Content starts
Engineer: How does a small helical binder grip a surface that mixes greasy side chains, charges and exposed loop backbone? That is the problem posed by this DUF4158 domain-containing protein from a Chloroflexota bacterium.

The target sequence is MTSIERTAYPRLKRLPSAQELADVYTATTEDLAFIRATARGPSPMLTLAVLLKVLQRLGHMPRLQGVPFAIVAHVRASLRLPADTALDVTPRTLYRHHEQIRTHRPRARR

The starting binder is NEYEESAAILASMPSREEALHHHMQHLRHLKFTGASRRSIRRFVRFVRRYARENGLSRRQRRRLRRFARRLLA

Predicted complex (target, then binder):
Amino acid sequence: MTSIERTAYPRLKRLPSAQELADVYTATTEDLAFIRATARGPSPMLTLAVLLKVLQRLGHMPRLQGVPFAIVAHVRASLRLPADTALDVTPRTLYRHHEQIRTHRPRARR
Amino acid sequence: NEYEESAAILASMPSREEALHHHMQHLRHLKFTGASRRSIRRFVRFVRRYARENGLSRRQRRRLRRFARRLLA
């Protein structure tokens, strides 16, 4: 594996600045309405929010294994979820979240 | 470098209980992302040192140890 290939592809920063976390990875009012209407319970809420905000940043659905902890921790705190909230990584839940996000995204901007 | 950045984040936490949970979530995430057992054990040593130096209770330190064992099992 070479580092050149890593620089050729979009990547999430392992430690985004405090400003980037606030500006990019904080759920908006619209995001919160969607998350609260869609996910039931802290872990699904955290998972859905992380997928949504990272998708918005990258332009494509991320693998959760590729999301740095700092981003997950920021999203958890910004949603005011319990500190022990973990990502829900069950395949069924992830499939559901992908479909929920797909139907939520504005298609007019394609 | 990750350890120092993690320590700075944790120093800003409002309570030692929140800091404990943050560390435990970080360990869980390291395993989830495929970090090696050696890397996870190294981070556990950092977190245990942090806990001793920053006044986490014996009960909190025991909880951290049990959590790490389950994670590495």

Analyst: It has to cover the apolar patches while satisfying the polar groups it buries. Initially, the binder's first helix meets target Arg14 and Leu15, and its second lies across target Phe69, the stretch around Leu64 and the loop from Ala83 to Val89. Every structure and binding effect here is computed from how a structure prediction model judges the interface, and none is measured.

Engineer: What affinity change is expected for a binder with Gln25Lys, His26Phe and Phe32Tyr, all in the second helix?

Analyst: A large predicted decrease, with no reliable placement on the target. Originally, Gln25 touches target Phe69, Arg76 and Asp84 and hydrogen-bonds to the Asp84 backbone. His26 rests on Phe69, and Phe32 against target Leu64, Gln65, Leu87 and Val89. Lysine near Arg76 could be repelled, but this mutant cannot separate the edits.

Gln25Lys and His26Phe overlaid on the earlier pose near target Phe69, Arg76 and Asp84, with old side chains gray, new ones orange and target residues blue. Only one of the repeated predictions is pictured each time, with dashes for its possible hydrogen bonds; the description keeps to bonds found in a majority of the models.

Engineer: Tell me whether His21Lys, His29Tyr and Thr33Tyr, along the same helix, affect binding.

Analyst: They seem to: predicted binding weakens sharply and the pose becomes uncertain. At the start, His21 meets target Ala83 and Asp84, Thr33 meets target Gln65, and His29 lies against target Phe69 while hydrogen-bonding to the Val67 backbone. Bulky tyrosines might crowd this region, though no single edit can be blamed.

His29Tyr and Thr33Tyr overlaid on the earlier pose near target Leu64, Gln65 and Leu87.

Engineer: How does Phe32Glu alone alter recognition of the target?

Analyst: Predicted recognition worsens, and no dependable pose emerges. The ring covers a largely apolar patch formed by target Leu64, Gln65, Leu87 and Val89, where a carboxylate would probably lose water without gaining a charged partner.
Content ends
Problem to solve
Count the lines above that contain the word "NEYEESAAILASMPSREEALHHHMQHLRHLKFTGASRRSIRRFVRFVRRYARENGLSRRQRRRLRRFARRLLA". Write only the number.

Response for this exercise
2